Records from a data source
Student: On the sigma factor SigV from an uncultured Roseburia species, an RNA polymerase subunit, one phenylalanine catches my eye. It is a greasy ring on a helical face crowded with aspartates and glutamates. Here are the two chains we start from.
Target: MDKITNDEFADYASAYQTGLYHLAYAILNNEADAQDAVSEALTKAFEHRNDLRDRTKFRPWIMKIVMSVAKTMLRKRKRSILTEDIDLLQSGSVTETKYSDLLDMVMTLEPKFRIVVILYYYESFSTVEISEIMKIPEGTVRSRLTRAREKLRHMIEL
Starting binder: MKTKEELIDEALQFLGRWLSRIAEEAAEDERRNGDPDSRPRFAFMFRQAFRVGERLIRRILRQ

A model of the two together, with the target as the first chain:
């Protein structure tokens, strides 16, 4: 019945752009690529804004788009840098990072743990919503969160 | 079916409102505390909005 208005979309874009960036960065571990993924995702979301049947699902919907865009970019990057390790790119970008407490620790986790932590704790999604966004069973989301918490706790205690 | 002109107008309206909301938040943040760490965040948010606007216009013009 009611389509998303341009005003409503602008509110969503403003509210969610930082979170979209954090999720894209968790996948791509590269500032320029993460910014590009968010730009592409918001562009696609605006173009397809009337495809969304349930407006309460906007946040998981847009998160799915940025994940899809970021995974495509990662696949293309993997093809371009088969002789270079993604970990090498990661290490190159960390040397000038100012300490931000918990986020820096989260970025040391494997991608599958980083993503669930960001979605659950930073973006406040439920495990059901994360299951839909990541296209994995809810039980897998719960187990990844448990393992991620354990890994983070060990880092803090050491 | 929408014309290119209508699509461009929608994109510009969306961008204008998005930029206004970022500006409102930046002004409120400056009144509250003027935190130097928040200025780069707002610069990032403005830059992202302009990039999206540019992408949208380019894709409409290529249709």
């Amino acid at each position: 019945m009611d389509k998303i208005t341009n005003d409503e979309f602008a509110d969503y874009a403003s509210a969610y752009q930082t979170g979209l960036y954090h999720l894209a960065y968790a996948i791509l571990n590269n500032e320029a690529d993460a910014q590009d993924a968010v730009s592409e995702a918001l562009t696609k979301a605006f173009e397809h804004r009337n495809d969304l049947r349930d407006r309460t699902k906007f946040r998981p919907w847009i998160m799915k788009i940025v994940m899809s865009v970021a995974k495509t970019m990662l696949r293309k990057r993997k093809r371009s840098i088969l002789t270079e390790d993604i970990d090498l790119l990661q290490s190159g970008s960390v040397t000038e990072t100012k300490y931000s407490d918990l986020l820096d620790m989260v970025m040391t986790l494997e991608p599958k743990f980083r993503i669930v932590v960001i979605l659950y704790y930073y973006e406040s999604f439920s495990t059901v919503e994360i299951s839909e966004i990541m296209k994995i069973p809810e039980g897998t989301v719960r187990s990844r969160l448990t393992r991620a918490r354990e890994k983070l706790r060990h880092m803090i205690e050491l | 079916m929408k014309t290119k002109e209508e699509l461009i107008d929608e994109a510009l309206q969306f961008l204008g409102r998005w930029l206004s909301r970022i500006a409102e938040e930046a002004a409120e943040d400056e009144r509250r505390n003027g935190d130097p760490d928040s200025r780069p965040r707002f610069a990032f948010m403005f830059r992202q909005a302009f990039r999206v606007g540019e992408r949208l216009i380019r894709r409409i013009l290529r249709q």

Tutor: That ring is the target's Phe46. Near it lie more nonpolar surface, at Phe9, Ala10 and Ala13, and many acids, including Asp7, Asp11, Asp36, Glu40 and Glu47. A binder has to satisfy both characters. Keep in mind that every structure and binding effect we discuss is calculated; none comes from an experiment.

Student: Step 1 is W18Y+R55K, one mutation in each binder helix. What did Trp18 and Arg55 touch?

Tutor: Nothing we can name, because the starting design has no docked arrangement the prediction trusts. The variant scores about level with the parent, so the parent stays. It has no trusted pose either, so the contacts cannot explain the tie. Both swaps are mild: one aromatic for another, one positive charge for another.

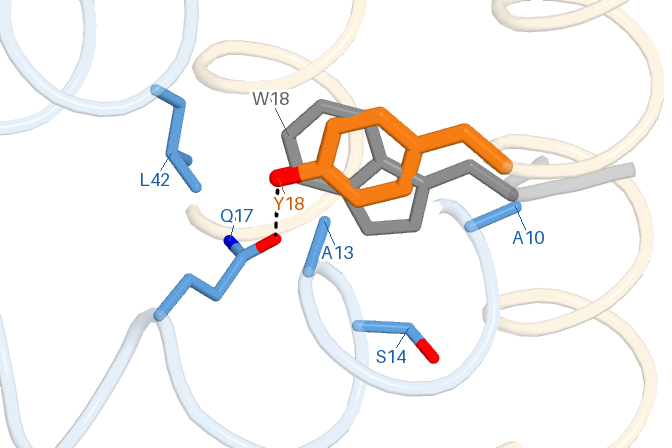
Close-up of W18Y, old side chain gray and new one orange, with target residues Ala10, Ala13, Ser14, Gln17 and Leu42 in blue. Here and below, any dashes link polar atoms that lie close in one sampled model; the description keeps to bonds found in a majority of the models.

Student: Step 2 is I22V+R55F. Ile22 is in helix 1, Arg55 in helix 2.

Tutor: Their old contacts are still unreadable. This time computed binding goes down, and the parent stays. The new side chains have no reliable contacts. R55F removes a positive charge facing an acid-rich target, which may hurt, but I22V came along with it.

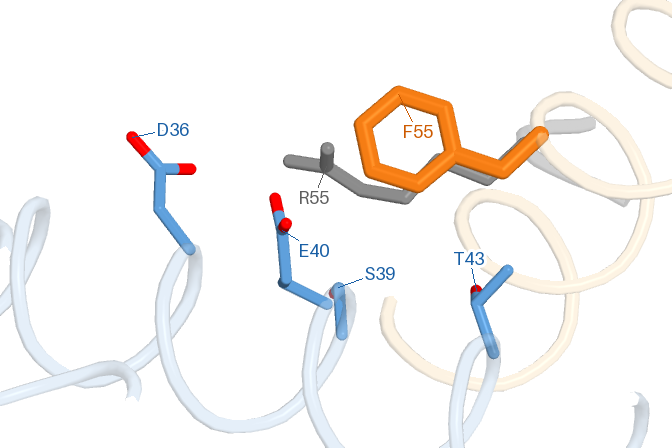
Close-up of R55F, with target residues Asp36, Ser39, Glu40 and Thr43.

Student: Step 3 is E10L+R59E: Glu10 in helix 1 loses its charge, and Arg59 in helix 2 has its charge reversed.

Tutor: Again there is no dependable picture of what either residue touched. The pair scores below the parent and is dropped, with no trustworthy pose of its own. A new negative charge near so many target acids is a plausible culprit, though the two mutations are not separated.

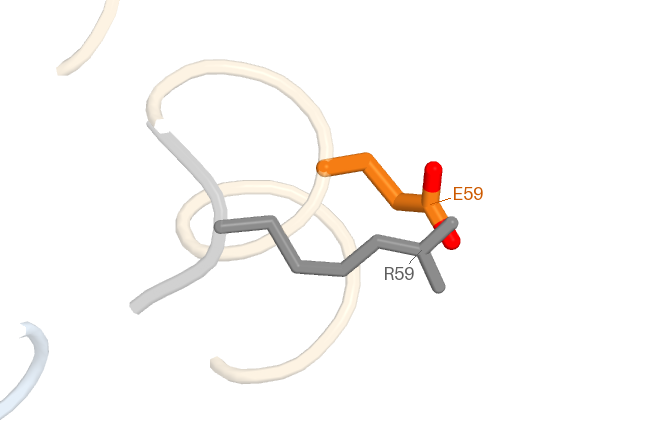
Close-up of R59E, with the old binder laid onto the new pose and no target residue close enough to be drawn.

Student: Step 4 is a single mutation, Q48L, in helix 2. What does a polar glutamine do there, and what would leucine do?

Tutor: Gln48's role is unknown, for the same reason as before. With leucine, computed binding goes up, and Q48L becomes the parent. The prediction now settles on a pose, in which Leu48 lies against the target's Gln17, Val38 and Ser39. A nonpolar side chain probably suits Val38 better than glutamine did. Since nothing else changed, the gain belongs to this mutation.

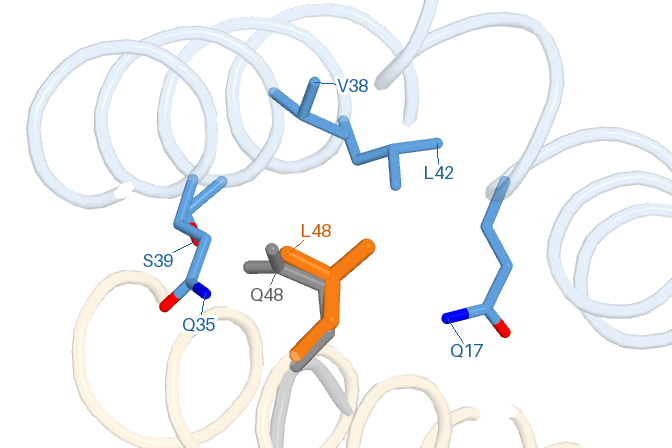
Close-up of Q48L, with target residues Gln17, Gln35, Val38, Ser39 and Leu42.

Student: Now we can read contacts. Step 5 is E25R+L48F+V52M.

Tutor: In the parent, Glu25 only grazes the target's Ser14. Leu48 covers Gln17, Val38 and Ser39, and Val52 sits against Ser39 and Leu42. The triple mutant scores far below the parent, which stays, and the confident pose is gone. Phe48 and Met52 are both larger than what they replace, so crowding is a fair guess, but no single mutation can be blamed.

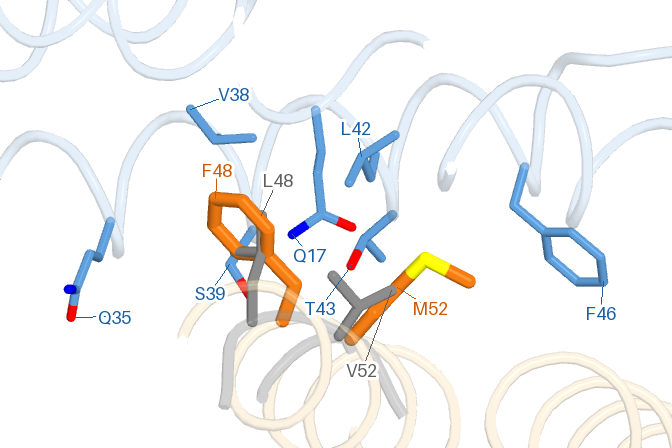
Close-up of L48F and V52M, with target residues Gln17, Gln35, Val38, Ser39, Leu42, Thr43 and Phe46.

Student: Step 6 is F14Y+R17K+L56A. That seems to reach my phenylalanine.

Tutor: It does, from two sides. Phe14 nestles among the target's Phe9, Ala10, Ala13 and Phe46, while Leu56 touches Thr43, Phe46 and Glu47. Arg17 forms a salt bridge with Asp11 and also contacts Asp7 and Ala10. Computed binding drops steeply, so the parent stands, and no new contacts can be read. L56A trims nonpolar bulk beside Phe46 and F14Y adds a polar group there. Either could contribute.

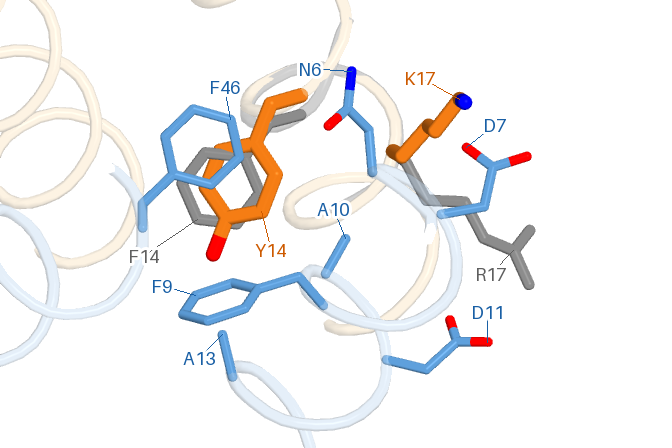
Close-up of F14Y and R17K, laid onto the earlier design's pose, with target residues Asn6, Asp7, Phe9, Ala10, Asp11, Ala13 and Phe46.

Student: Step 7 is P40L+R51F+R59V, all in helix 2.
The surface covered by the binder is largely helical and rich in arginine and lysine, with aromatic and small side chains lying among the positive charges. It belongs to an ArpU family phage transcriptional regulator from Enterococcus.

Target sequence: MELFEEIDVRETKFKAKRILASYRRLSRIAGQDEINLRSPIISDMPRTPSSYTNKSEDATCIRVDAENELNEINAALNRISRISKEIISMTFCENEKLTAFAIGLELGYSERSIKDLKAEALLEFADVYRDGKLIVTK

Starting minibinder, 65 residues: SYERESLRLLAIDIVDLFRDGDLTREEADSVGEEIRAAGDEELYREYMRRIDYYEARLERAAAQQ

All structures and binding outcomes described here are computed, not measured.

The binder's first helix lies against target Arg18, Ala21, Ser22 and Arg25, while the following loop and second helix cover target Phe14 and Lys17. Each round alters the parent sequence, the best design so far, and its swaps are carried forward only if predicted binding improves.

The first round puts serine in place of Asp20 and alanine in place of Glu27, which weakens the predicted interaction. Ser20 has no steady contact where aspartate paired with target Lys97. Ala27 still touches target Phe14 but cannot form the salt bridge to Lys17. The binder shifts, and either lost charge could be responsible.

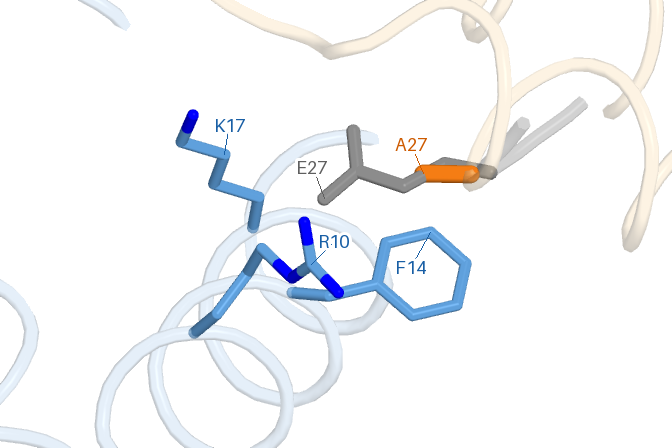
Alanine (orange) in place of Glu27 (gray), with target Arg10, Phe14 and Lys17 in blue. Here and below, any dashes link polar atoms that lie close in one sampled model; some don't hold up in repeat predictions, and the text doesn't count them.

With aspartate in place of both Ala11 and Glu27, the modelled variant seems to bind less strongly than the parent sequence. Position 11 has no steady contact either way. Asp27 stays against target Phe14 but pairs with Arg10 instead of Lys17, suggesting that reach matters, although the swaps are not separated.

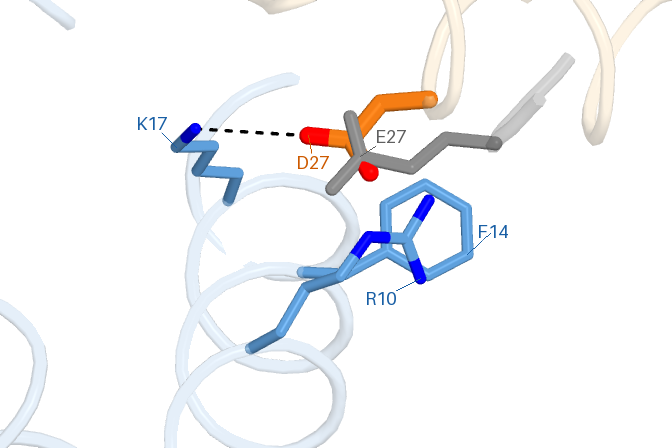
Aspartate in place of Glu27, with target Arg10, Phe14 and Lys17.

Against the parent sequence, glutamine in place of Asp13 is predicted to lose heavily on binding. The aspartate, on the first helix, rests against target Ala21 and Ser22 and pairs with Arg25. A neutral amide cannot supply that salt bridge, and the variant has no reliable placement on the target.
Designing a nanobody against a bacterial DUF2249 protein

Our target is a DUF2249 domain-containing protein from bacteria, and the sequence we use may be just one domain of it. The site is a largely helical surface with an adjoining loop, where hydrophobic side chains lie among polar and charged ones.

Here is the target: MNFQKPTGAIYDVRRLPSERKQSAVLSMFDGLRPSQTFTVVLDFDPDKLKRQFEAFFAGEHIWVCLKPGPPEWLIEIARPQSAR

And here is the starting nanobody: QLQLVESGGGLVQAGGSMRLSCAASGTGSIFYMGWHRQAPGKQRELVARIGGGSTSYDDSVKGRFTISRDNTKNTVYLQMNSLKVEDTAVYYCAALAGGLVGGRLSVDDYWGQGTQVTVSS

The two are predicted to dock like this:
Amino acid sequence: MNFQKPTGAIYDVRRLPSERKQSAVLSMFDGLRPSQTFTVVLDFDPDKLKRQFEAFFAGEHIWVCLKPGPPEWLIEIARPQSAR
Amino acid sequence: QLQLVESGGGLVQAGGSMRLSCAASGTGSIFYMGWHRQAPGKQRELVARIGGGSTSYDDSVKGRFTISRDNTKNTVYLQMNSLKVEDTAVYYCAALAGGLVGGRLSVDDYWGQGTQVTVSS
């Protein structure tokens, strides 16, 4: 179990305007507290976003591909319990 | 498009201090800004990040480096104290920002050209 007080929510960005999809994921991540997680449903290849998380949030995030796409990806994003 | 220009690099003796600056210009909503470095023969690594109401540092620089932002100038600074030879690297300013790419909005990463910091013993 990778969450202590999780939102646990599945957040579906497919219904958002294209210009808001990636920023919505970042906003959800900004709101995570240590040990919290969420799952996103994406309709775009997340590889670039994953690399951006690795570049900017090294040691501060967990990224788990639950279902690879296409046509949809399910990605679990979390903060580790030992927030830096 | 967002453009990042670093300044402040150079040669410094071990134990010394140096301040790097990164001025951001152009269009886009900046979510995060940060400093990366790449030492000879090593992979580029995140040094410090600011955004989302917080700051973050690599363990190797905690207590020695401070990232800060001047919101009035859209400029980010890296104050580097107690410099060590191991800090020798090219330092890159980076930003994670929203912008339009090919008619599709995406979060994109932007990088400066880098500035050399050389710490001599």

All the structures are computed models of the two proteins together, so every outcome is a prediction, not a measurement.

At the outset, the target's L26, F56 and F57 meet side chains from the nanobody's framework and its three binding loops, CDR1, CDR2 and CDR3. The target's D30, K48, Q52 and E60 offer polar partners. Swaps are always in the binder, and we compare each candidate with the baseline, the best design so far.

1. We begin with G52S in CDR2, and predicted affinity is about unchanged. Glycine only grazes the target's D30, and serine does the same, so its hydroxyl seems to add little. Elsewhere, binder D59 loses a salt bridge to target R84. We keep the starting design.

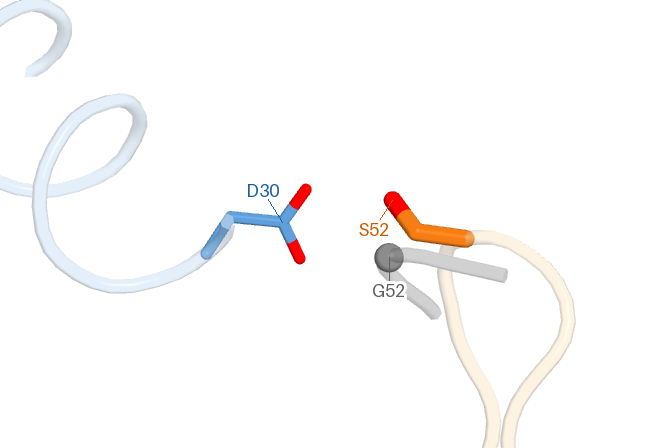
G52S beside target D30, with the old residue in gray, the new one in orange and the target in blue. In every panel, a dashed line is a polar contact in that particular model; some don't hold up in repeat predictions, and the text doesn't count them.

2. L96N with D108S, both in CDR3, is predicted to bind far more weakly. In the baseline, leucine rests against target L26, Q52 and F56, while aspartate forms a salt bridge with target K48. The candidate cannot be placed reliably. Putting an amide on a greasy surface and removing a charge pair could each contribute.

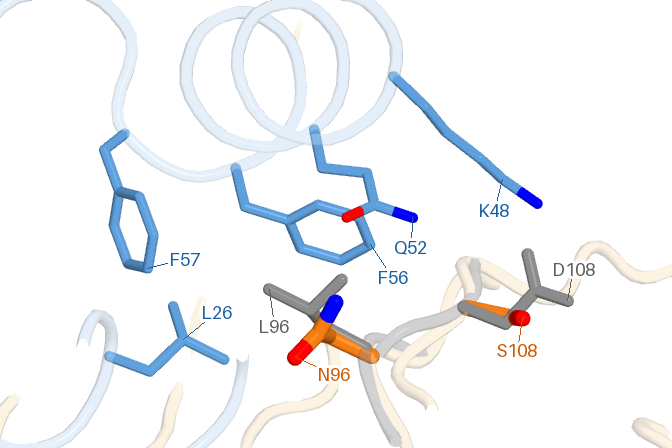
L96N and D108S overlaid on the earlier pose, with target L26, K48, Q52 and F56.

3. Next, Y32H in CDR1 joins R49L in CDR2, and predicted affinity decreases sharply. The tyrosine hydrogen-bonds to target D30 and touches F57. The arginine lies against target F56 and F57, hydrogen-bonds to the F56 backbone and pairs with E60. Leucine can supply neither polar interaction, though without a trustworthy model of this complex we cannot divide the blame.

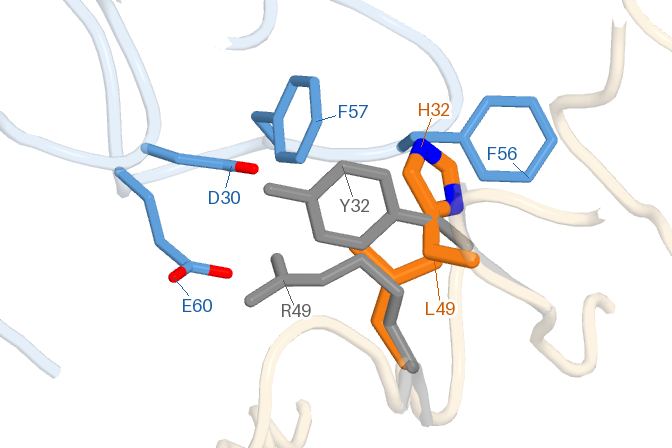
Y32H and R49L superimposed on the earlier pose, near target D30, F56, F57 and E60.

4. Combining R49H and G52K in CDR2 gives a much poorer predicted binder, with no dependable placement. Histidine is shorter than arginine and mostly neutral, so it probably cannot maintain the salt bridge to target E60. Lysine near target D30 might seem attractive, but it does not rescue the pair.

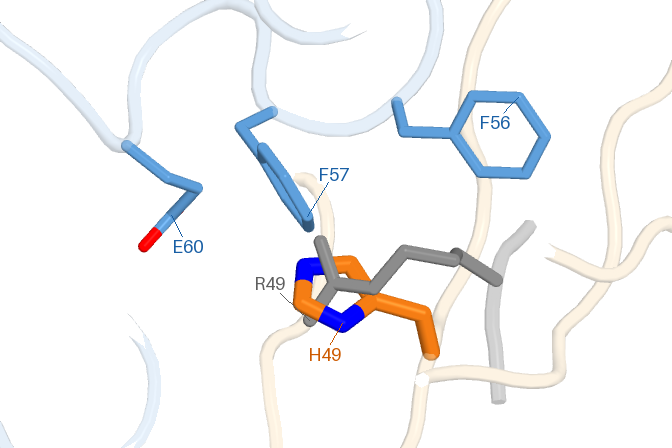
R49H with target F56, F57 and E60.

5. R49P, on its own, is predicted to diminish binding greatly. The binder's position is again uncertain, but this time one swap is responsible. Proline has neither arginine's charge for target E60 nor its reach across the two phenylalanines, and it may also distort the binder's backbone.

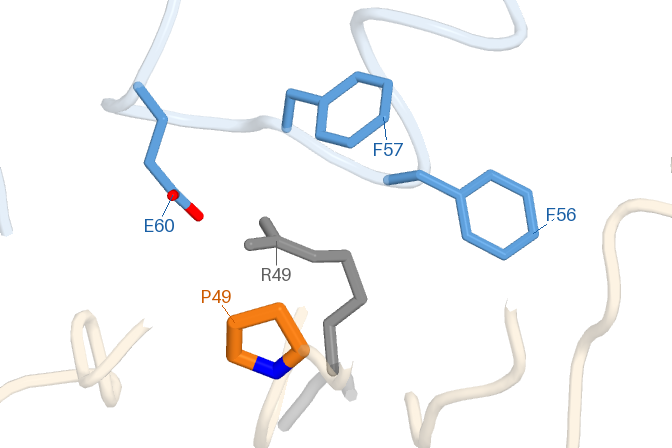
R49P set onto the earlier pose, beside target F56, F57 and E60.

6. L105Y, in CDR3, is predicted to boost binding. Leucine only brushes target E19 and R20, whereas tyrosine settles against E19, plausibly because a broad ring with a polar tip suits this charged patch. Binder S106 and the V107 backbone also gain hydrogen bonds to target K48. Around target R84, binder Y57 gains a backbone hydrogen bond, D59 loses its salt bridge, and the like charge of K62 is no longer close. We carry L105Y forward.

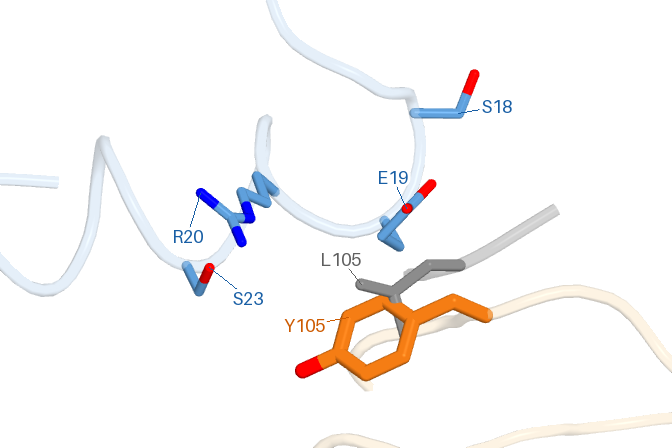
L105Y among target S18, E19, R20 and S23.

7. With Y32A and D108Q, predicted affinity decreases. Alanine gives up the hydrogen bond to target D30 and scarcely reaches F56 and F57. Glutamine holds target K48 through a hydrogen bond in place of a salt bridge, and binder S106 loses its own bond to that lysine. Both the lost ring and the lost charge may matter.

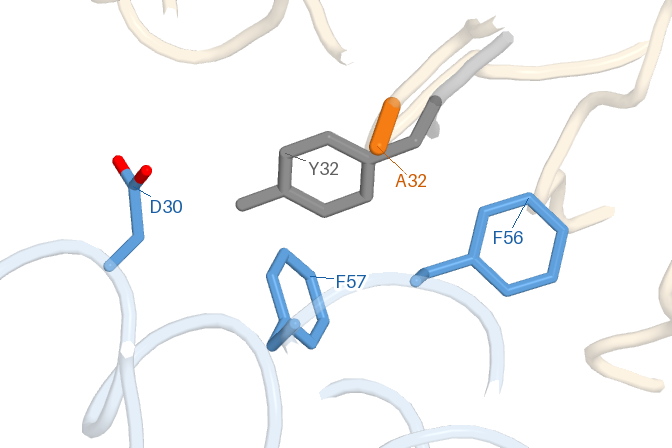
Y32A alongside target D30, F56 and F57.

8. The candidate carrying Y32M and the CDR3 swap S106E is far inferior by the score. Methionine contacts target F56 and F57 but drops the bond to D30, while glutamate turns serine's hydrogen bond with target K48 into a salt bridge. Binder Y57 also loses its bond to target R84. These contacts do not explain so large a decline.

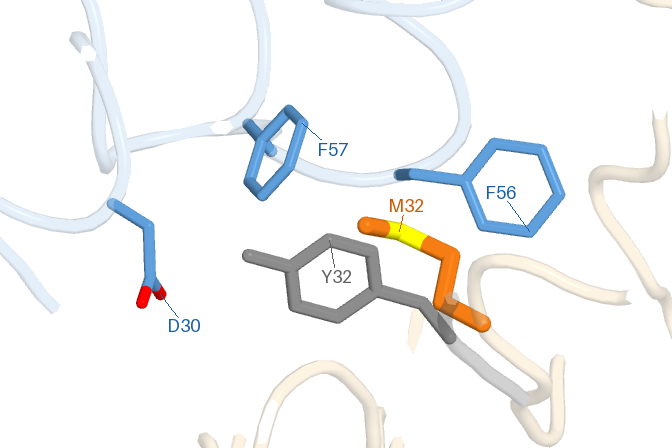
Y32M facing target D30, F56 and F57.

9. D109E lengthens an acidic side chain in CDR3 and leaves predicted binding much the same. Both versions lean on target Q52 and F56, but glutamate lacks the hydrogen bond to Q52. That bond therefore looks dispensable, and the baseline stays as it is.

- **WHAT YOU NEED TO DO**
Lines from the one above containing "Student: Step 2" down to the one containing "Close-up of L48F" should be transcribed exactly, with both ends kept and no pictures.

- **SOLUTION TO THE EXERCISE**
Student: Step 2 is I22V+R55F. Ile22 is in helix 1, Arg55 in helix 2.

Tutor: Their old contacts are still unreadable. This time computed binding goes down, and the parent stays. The new side chains have no reliable contacts. R55F removes a positive charge facing an acid-rich target, which may hurt, but I22V came along with it.

Close-up of R55F, with target residues Asp36, Ser39, Glu40 and Thr43.

Student: Step 3 is E10L+R59E: Glu10 in helix 1 loses its charge, and Arg59 in helix 2 has its charge reversed.

Tutor: Again there is no dependable picture of what either residue touched. The pair scores below the parent and is dropped, with no trustworthy pose of its own. A new negative charge near so many target acids is a plausible culprit, though the two mutations are not separated.

Close-up of R59E, with the old binder laid onto the new pose and no target residue close enough to be drawn.

Student: Step 4 is a single mutation, Q48L, in helix 2. What does a polar glutamine do there, and what would leucine do?

Tutor: Gln48's role is unknown, for the same reason as before. With leucine, computed binding goes up, and Q48L becomes the parent. The prediction now settles on a pose, in which Leu48 lies against the target's Gln17, Val38 and Ser39. A nonpolar side chain probably suits Val38 better than glutamine did. Since nothing else changed, the gain belongs to this mutation.

Close-up of Q48L, with target residues Gln17, Gln35, Val38, Ser39 and Leu42.

Student: Now we can read contacts. Step 5 is E25R+L48F+V52M.

Tutor: In the parent, Glu25 only grazes the target's Ser14. Leu48 covers Gln17, Val38 and Ser39, and Val52 sits against Ser39 and Leu42. The triple mutant scores far below the parent, which stays, and the confident pose is gone. Phe48 and Met52 are both larger than what they replace, so crowding is a fair guess, but no single mutation can be blamed.

Close-up of L48F and V52M, with target residues Gln17, Gln35, Val38, Ser39, Leu42, Thr43 and Phe46.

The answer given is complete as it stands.